Prom Night (1980)
The original Prom Night is a perplexing film. While it’s undoubtedly a slasher institution and boasts some of the genre’s more memorable moments, it’s never quite clicked for me personally*. Bits and pieces of it—like that gnarly, mean-as-hell opening scene where a kid plummets to her death—certainly leave a mark, but it has trouble sustaining even that kind of low-brow intrigue throughout much of the film. Despite having so much going for it, including Jamie Lee Curtis, Leslie Nielsen, and tons of disco, Prom Night is kind of a weird snooze. It’s perhaps interesting as a slasher artifact, as it almost feels like watching the genre find its way right there before your eyes. After Halloween forcefully blew the door wide open, Prom Night hesitantly stepped into the void in an attempt to figure out where to go next. Its answer was to essentially ape bits of Carpenter’s film (there’s an entire subplot dedicated to an escaped mental patient that turns to be an elaborate fake-out), liberally borrow from Carrie, and up the gore quotient in the service of a rote whodunit narrative.

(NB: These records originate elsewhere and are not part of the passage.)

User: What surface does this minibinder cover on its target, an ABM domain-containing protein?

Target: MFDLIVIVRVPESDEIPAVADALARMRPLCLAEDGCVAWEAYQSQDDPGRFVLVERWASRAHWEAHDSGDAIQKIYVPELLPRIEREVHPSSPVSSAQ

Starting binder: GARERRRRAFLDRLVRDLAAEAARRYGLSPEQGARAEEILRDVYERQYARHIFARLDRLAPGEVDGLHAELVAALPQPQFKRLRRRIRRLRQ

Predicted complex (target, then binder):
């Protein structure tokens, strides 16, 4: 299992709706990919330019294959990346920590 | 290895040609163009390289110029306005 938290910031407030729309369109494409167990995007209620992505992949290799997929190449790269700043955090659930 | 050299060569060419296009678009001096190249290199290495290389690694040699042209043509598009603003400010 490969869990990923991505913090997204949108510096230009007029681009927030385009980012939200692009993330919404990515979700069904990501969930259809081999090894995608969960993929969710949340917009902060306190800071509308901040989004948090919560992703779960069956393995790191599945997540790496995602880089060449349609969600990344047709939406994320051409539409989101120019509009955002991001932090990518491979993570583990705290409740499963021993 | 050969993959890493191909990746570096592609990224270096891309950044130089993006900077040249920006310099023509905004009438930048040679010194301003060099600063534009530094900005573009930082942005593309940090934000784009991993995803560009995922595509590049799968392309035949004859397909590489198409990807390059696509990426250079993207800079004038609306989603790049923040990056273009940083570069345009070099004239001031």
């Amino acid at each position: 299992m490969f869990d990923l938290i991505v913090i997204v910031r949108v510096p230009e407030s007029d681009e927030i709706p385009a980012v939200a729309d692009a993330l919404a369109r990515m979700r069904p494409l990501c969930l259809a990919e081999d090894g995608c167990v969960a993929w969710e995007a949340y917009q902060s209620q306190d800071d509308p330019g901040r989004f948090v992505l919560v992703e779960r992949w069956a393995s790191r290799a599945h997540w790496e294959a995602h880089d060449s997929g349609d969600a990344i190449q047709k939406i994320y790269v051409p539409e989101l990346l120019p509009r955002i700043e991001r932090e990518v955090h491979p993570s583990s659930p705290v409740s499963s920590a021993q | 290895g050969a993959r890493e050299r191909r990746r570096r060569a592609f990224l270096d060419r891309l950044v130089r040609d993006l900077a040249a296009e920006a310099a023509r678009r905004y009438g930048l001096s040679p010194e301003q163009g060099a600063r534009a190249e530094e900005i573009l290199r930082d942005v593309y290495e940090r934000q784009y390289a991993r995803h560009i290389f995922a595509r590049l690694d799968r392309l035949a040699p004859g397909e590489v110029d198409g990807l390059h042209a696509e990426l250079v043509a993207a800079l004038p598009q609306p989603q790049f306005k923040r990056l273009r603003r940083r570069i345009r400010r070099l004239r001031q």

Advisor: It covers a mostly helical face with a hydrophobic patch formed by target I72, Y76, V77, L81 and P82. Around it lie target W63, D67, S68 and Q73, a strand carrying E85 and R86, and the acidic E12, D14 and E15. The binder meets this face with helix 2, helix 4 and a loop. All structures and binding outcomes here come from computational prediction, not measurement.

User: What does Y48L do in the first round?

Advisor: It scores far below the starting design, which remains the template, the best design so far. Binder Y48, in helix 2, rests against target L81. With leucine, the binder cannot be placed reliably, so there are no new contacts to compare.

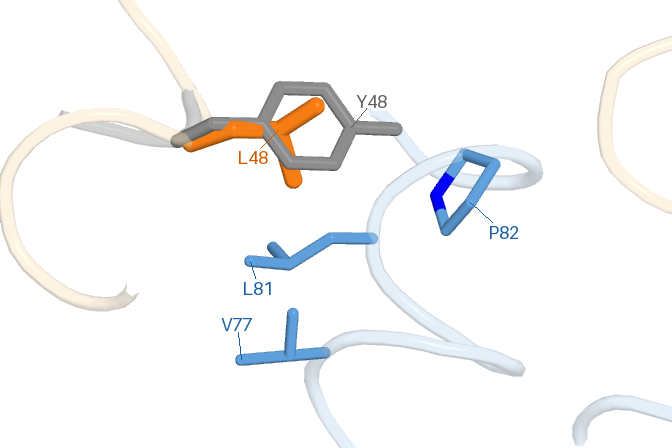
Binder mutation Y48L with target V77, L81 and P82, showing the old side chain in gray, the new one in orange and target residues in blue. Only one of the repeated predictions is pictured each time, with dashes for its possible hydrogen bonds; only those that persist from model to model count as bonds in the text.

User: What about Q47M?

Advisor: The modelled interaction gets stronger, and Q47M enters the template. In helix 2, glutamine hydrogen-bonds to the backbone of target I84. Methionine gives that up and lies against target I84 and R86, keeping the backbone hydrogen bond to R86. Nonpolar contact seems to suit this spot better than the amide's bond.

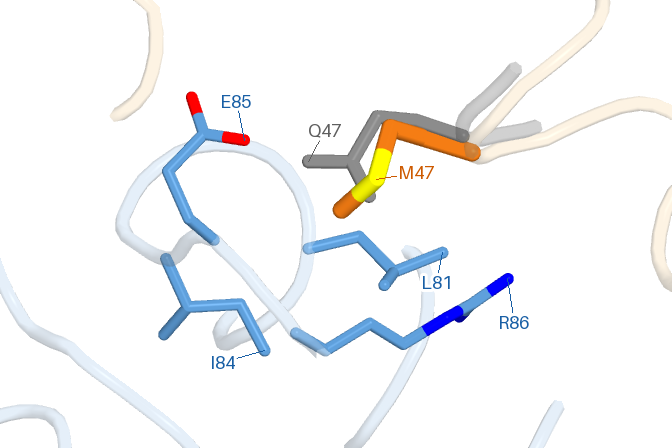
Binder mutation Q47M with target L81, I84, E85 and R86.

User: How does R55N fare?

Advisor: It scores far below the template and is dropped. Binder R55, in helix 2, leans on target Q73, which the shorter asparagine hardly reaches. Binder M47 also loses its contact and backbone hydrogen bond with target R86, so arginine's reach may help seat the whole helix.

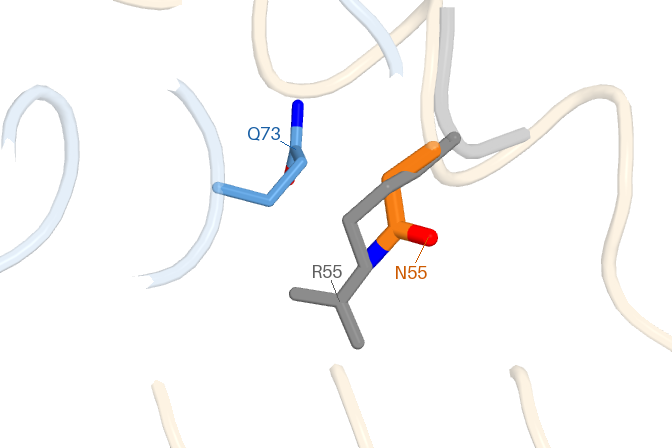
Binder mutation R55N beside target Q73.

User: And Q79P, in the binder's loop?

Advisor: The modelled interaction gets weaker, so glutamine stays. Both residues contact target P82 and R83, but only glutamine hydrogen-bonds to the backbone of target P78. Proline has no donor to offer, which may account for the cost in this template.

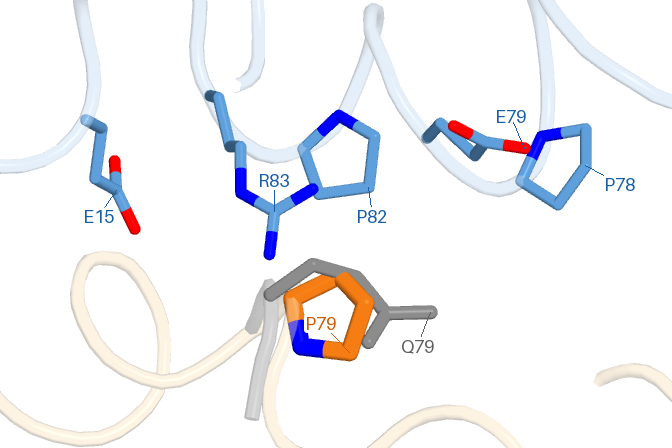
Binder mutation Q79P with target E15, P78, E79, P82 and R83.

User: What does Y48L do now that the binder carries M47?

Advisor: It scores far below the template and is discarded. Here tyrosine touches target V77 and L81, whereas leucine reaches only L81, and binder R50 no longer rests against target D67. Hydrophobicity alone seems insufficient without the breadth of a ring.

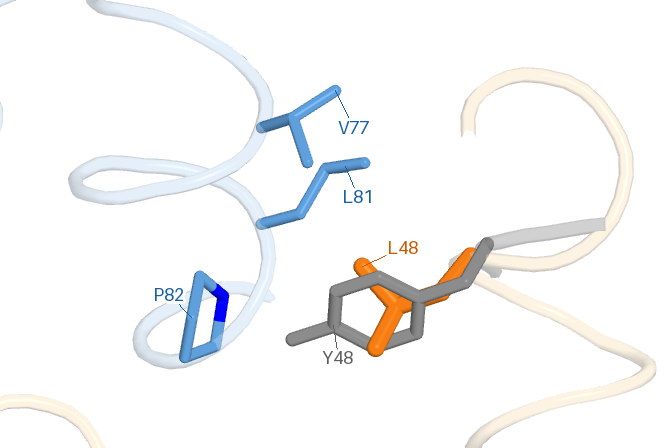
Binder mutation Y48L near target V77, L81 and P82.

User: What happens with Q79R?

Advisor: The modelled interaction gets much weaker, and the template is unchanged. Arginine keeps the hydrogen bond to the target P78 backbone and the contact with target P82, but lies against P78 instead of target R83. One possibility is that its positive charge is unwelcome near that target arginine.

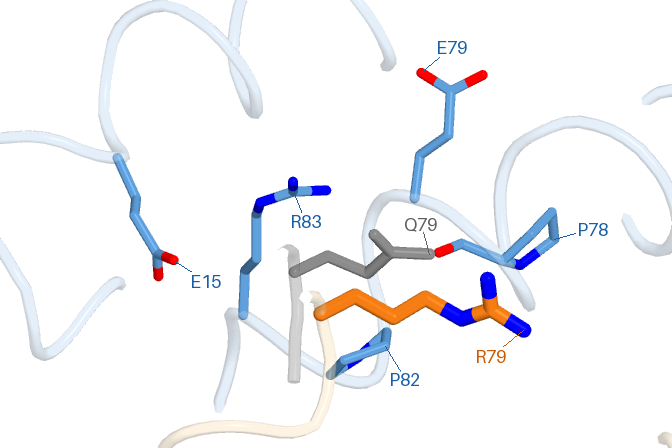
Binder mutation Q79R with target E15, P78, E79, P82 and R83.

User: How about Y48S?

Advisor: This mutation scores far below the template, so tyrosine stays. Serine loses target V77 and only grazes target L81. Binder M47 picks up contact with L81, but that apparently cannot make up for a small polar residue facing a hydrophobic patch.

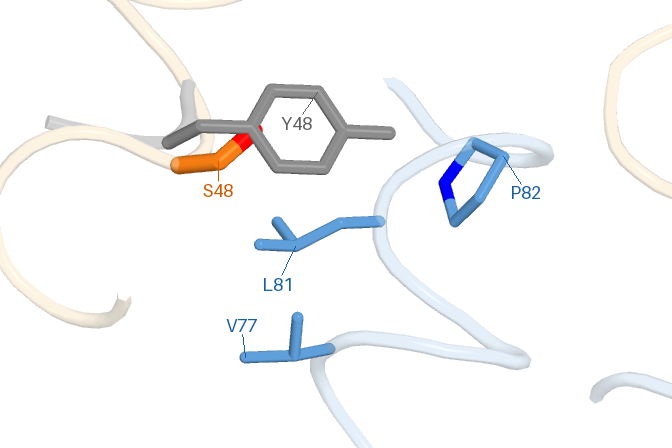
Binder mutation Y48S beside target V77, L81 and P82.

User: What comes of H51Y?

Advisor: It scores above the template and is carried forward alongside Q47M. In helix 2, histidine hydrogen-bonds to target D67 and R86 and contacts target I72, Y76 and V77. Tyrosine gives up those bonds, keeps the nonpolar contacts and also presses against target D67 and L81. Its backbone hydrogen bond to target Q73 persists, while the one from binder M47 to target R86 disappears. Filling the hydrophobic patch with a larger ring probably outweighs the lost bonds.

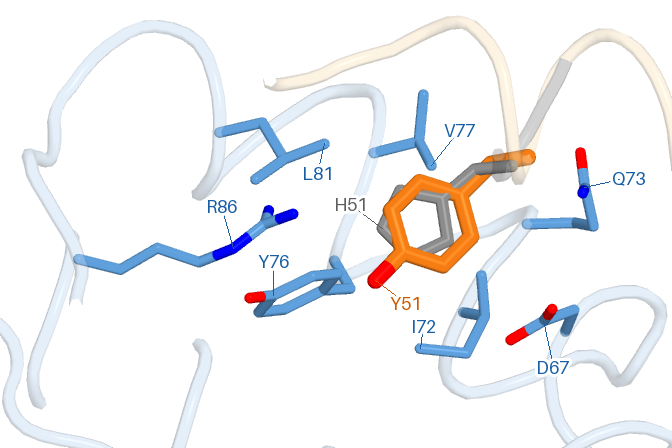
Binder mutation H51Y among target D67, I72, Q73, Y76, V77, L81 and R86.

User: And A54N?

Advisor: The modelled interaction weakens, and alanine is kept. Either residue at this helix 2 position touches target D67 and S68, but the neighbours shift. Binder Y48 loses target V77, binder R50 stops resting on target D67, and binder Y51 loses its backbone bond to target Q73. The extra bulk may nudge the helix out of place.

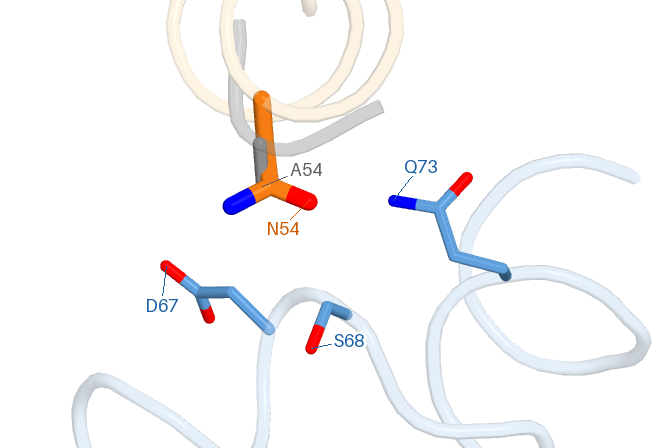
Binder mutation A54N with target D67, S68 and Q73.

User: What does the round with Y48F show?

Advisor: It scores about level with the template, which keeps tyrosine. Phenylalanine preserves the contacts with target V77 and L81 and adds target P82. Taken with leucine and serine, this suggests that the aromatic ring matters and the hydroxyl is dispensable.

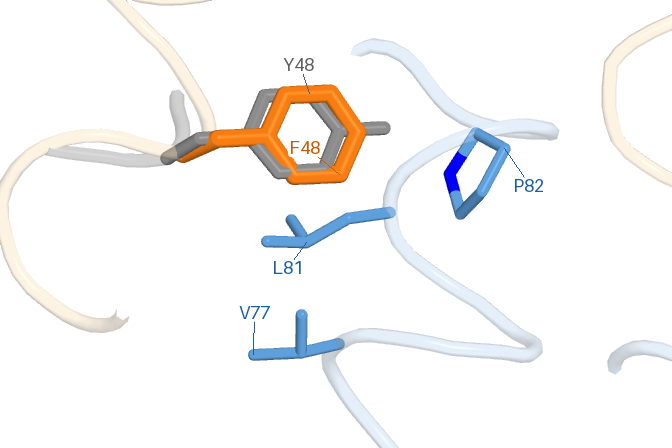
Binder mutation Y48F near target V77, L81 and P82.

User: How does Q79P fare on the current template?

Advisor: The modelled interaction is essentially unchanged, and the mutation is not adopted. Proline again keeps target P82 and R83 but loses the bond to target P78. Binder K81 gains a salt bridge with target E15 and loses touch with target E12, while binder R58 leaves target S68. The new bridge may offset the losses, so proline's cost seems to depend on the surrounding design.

But here’s the thing: save for that opening sequence and a climactic decapitation, none of that gore is especially memorable, nor are just about any of the characters. Sure, it’s neat seeing Nielsen playing a suspect in a slasher, but I can barely remember anything he actually does, even though I’ve seen Prom Night multiple times. Curtis doesn’t exactly recycle her turn as Laurie Strode, but there’s a reason she’ll always be remembered for Halloween instead of this. The body count is eventually ample, but it takes nearly an hour for the corpses to pile up, meaning the film essentially strands you with a bunch of nondescript characters. Simply put, Prom Night just isn’t nearly as fun as it seems like it should be, especially since director Paul Lynch would go on to helm Humongous, which at least indulged the slasher genre for all its schlocky potential. Prom Night, on the other hand, reveals the genre’s embryonic possibilities, as later slashers (including its own sequels) would take its various threads and spin them into more assured, memorable efforts.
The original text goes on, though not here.